象是相关经验非常丰富,被杰里藏在内衣深处的几枚金币不过几秒钟便被那双手给夹了出来。但显然,这位职业游荡者的目标并非这几枚简单的财物。
当他把杰里浑身上下全部都搜了一遍,依旧没有找到所想之物的时候,他眼中闪过了一抹阴戾的光芒。屋内早在之前就已经完全搜过,同样一无所获。
不藏在身上,也没有藏在窝里。
一个上午的时间,这只小老鼠又能把东西放在哪里呢?
没有人知道。
但至少他此行的主要目标已经完成,让“血鼻鼠”彻底咽了气。
确认未曾遗漏。
面容阴鸷的断眉男人又低头瞥了眼脚下的尸体,和前方的简陋小屋,眼中闪过一抹厌恶和鄙夷。阴影蠕动,消失在原地。
小雨依旧淅淅沥沥地下着。
老旧的船板房门还没来得及关上,半敞开着,冷风刮入,摇曳间发出凄厉的“嘎吱”声。
血水蔓延。
杰里就躺在那里,和此刻咸水区角落那无数只已经死去的老鼠没有区别。
帮派,或者说非官方性质的小团体,存在于每个智慧生物的聚集地。
它可能是一个平日里以开设赌场、娼馆攫取利益的邪恶黑道组织,也可能是一个单纯由几名钓鱼佬凑在一起组成的临时性质的同好会。
在绝大部分时候,官方的宽容程度以及所处城镇的居民群体成分,将会在极大程度上影响这些小团体的性质。
以纽姆和梭鱼湾为例。
前者地处内陆,是攀云行省内最为重要的大型商业城镇,几乎是附近所有人类聚集地的内核,繁华程度自不用多说。
其内部势力划分明确,城主府、教会共同把持着城镇内的所有。
虽然也有“纽姆下水道”这类光芒照不到的失控局域存在,但贵族和神职人员依旧牢牢掌控着这座城市的秩序。
没有老鼠胆敢站在阳光之下。
类似“灰獾帮”这样的黑道势力,其老大甚至需要靠着巴结上层才能在永不见天日的下水道里勉强找到一片栖生之所。
秩序与规则凌驾头顶,哪怕是最为愚蠢的职业者,也不会选择在这种地方和官方作对,因为完全没有利益可图,收入与风险完全不成正比。
但梭鱼湾不同。
尽管同属所处行省内的内核城市,甚至因为本身“港口”的属性而在重要程度上更甚一筹。但就象是海湾之外,那片混乱而无序的广阔大海。
梭鱼湾远没有纽姆那般秩序平稳。
内部势力错综复杂,总督府、教会、商行彼此间的纠纷与龌龊自不用多说,最为关键的是,相比起纽姆,梭鱼湾里多了一座冒险者协会分部。

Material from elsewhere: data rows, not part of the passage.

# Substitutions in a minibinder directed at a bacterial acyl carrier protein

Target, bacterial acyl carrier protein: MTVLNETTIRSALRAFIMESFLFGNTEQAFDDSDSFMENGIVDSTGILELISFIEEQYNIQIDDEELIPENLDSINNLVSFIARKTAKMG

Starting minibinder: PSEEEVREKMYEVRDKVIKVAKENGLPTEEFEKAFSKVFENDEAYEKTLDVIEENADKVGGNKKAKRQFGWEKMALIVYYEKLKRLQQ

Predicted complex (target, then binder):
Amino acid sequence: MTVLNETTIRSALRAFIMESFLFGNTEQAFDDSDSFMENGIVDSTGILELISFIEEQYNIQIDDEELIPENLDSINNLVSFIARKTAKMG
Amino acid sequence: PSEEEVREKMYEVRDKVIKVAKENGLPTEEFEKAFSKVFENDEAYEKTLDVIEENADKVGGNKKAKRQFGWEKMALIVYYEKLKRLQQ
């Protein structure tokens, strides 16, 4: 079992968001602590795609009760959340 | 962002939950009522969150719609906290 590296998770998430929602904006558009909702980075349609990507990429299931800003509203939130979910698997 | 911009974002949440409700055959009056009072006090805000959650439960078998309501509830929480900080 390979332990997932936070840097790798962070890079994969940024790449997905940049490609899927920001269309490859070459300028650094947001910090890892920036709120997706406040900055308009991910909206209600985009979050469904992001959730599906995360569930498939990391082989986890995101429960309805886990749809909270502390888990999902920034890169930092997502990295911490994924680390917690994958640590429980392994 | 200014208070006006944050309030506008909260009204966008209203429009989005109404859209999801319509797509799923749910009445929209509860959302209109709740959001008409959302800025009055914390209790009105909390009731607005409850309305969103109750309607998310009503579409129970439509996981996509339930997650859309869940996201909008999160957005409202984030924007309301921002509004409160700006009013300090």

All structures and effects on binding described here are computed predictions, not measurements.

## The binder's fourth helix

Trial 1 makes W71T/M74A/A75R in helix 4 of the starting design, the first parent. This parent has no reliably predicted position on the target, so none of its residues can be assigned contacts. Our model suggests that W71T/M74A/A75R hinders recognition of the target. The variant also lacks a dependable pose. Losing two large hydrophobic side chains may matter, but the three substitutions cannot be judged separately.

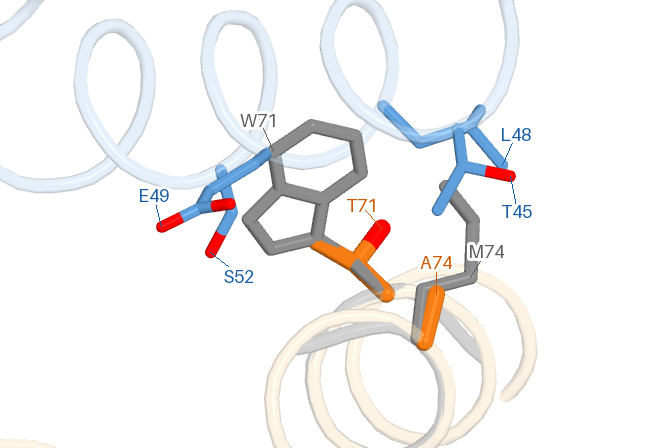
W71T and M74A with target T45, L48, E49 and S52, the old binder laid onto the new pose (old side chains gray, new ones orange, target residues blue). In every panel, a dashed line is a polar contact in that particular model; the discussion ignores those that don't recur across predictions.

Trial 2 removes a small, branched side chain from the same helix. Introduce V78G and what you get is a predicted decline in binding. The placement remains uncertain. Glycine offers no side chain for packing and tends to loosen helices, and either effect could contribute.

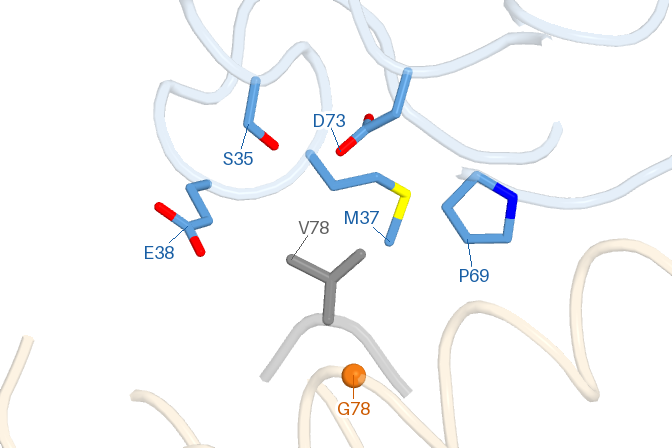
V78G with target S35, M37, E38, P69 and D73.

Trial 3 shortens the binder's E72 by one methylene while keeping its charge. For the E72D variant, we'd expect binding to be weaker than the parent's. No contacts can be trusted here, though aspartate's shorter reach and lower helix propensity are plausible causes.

这使得城镇中冒险者的数量,相较于其他大型城镇,呈几何倍数暴增。
而众所周知,在艾法拉大陆上,冒险者是混乱的源泉。
这些掌握有超凡力量的强大个体,肆意享受着自己所具备力量带来的特权,没有丝毫心理负担地凌驾在普通人之上。
于是乎,一个个充满着野心的团体在咸水区里好似迷宫般的巷道里滋长而出。